Start of Block
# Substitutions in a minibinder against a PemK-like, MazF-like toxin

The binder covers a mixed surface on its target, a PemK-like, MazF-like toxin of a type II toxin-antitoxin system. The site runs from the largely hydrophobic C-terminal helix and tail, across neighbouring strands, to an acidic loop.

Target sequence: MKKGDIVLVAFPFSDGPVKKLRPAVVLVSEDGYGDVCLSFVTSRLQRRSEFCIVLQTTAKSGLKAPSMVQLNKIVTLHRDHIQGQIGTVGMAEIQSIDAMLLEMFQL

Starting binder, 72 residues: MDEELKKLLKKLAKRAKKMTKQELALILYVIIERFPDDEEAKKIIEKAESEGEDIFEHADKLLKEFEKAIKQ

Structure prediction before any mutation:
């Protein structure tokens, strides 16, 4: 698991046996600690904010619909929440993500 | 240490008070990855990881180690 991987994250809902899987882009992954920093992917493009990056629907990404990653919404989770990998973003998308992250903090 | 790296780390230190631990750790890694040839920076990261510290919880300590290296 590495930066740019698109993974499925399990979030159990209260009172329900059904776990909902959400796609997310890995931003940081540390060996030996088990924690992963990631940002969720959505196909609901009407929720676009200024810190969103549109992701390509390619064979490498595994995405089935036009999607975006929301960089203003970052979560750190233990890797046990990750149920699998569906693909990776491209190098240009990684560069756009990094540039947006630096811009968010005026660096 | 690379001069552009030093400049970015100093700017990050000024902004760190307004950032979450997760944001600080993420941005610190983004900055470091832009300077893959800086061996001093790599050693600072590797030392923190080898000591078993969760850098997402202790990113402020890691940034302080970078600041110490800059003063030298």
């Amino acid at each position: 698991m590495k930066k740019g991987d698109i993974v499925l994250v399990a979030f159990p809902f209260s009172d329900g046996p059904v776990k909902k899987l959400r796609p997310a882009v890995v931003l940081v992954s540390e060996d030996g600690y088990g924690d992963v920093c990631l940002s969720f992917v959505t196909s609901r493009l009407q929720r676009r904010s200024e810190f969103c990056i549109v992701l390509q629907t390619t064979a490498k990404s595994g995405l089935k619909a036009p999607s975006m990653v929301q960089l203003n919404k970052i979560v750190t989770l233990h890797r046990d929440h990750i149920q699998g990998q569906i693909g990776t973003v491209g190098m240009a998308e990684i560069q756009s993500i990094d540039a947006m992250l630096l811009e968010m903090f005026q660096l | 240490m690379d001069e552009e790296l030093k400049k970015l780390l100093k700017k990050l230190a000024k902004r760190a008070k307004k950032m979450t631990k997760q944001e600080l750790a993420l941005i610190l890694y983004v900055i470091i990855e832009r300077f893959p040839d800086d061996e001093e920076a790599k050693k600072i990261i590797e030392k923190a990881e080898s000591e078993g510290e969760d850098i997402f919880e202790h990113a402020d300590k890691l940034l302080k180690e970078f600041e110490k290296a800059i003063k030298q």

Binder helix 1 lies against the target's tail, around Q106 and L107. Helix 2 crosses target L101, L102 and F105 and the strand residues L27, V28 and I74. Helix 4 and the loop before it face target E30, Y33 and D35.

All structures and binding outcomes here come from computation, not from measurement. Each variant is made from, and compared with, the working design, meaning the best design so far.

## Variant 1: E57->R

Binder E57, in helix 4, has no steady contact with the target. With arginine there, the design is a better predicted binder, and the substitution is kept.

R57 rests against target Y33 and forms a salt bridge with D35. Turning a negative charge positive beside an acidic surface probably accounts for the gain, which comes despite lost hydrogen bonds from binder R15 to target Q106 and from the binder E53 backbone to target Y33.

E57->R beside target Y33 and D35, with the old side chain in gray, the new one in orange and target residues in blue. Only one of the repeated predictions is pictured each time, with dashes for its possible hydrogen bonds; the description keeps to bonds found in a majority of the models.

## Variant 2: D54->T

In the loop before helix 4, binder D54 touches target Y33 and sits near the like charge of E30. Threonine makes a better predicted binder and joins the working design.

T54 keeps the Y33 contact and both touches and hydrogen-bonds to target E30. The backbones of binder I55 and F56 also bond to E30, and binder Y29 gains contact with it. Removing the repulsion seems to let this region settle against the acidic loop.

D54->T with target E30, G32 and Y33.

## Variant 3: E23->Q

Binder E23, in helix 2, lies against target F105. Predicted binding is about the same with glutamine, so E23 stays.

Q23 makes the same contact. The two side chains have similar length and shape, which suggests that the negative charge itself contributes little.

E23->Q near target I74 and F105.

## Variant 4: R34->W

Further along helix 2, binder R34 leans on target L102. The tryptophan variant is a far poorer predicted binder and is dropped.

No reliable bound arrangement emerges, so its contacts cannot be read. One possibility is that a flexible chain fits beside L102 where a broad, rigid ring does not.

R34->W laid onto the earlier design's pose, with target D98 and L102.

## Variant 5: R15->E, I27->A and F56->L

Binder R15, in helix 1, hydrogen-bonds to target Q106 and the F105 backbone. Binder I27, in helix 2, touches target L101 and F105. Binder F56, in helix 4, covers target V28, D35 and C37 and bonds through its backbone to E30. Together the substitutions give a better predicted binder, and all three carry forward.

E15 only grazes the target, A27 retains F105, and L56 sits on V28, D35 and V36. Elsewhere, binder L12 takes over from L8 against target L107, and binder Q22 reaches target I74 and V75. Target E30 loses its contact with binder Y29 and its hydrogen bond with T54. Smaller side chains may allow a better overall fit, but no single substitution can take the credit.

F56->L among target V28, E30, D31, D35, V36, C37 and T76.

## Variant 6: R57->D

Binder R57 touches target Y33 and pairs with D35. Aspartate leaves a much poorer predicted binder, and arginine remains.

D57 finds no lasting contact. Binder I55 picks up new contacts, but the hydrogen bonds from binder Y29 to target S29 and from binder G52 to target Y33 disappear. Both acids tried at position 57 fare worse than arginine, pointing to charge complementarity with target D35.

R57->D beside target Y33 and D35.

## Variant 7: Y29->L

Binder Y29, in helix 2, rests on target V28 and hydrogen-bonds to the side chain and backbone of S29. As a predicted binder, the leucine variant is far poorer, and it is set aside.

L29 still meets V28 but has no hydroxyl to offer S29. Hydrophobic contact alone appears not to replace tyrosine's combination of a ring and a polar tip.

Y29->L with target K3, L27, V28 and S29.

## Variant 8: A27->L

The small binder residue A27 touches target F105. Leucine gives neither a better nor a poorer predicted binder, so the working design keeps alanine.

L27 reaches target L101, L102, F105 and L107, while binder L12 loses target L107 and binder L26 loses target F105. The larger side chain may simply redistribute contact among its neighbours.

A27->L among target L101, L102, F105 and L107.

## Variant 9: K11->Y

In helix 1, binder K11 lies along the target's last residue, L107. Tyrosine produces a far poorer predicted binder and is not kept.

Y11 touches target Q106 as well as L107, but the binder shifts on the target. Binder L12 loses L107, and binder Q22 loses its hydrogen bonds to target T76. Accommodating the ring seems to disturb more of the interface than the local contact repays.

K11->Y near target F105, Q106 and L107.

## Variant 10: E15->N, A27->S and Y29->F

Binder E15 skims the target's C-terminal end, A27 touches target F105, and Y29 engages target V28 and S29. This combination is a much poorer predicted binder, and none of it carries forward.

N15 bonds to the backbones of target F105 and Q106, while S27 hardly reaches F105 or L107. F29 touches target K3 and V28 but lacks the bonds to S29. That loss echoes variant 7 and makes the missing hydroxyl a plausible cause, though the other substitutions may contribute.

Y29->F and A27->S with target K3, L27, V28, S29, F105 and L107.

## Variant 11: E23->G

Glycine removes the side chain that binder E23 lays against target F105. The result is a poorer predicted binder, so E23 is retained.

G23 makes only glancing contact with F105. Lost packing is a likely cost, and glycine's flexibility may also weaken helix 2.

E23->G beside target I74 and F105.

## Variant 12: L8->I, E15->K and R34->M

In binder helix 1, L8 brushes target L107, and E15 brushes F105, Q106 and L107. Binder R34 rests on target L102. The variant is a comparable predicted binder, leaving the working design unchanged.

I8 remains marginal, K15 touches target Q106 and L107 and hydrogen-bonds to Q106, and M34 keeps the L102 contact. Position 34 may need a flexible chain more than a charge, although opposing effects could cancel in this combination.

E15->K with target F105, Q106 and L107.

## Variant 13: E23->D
End of Block
> [WORK ITEM]
Retype exactly the lines of the data above that fall between the line with "## Variant 8: A27->L" and the line with "K11->Y near target F105, Q106 and L107.", inclusive, and add nothing.

> [YOUR RESPONSE]
## Variant 8: A27->L

The small binder residue A27 touches target F105. Leucine gives neither a better nor a poorer predicted binder, so the working design keeps alanine.

L27 reaches target L101, L102, F105 and L107, while binder L12 loses target L107 and binder L26 loses target F105. The larger side chain may simply redistribute contact among its neighbours.

A27->L among target L101, L102, F105 and L107.

## Variant 9: K11->Y

In helix 1, binder K11 lies along the target's last residue, L107. Tyrosine produces a far poorer predicted binder and is not kept.

Y11 touches target Q106 as well as L107, but the binder shifts on the target. Binder L12 loses L107, and binder Q22 loses its hydrogen bonds to target T76. Accommodating the ring seems to disturb more of the interface than the local contact repays.

K11->Y near target F105, Q106 and L107.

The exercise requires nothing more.